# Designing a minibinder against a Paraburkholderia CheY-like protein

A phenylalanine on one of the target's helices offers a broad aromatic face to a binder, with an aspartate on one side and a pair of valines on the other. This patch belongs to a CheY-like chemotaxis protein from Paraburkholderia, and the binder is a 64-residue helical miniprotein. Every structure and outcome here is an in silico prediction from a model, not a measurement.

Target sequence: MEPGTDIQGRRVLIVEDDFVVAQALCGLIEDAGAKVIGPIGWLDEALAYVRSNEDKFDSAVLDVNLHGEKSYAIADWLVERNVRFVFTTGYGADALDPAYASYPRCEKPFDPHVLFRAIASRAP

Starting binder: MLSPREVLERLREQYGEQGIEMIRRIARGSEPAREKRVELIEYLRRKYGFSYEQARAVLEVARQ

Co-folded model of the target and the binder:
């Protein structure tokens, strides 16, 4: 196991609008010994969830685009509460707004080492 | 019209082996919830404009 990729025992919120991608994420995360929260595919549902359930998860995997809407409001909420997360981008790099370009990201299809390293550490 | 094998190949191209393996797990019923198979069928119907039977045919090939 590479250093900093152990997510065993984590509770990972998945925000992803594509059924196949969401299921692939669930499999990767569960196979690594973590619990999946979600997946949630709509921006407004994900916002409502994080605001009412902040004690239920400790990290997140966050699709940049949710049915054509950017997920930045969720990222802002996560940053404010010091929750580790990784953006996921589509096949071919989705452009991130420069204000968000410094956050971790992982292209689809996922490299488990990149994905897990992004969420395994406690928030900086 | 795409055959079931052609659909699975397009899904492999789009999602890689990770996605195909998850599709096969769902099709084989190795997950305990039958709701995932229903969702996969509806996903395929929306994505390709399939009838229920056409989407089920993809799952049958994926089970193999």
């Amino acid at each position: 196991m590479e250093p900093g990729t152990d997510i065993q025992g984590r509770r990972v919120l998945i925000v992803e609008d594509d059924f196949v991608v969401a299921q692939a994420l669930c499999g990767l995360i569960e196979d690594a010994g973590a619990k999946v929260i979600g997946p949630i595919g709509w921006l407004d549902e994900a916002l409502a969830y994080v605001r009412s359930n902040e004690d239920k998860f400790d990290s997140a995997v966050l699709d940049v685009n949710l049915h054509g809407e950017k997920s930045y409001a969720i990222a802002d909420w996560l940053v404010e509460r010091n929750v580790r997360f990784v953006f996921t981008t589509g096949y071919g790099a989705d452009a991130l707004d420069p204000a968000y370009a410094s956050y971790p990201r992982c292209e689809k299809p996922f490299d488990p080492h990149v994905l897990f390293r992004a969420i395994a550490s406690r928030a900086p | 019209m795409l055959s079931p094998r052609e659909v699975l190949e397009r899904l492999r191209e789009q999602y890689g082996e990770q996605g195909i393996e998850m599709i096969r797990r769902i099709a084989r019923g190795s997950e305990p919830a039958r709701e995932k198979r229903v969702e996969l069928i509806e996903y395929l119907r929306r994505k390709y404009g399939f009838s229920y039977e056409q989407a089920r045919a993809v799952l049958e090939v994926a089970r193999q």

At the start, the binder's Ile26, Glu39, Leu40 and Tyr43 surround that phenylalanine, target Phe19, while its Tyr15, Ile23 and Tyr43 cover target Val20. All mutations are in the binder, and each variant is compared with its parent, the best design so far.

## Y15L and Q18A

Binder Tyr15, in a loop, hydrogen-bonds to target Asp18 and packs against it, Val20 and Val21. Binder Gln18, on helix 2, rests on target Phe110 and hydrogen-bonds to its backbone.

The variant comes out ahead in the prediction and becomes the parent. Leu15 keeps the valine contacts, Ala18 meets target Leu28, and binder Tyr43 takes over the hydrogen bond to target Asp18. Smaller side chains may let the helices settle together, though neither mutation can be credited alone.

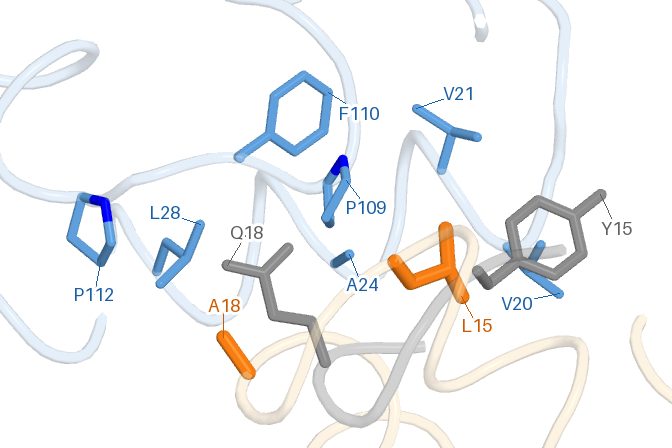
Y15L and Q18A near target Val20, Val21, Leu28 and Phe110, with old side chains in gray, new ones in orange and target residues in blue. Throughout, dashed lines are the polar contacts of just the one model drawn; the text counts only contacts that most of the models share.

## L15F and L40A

* EXERCISE AIM: Set down, from the entries above, exactly the lines from the one with "A phenylalanine on" up to and including the one with "structure tokens, strides", and no other lines.

* RESPONSE:
A phenylalanine on one of the target's helices offers a broad aromatic face to a binder, with an aspartate on one side and a pair of valines on the other. This patch belongs to a CheY-like chemotaxis protein from Paraburkholderia, and the binder is a 64-residue helical miniprotein. Every structure and outcome here is an in silico prediction from a model, not a measurement.

Target sequence: MEPGTDIQGRRVLIVEDDFVVAQALCGLIEDAGAKVIGPIGWLDEALAYVRSNEDKFDSAVLDVNLHGEKSYAIADWLVERNVRFVFTTGYGADALDPAYASYPRCEKPFDPHVLFRAIASRAP

Starting binder: MLSPREVLERLREQYGEQGIEMIRRIARGSEPAREKRVELIEYLRRKYGFSYEQARAVLEVARQ

Co-folded model of the target and the binder:
């Protein structure tokens, strides 16, 4: 196991609008010994969830685009509460707004080492 | 019209082996919830404009 990729025992919120991608994420995360929260595919549902359930998860995997809407409001909420997360981008790099370009990201299809390293550490 | 094998190949191209393996797990019923198979069928119907039977045919090939 590479250093900093152990997510065993984590509770990972998945925000992803594509059924196949969401299921692939669930499999990767569960196979690594973590619990999946979600997946949630709509921006407004994900916002409502994080605001009412902040004690239920400790990290997140966050699709940049949710049915054509950017997920930045969720990222802002996560940053404010010091929750580790990784953006996921589509096949071919989705452009991130420069204000968000410094956050971790992982292209689809996922490299488990990149994905897990992004969420395994406690928030900086 | 795409055959079931052609659909699975397009899904492999789009999602890689990770996605195909998850599709096969769902099709084989190795997950305990039958709701995932229903969702996969509806996903395929929306994505390709399939009838229920056409989407089920993809799952049958994926089970193999």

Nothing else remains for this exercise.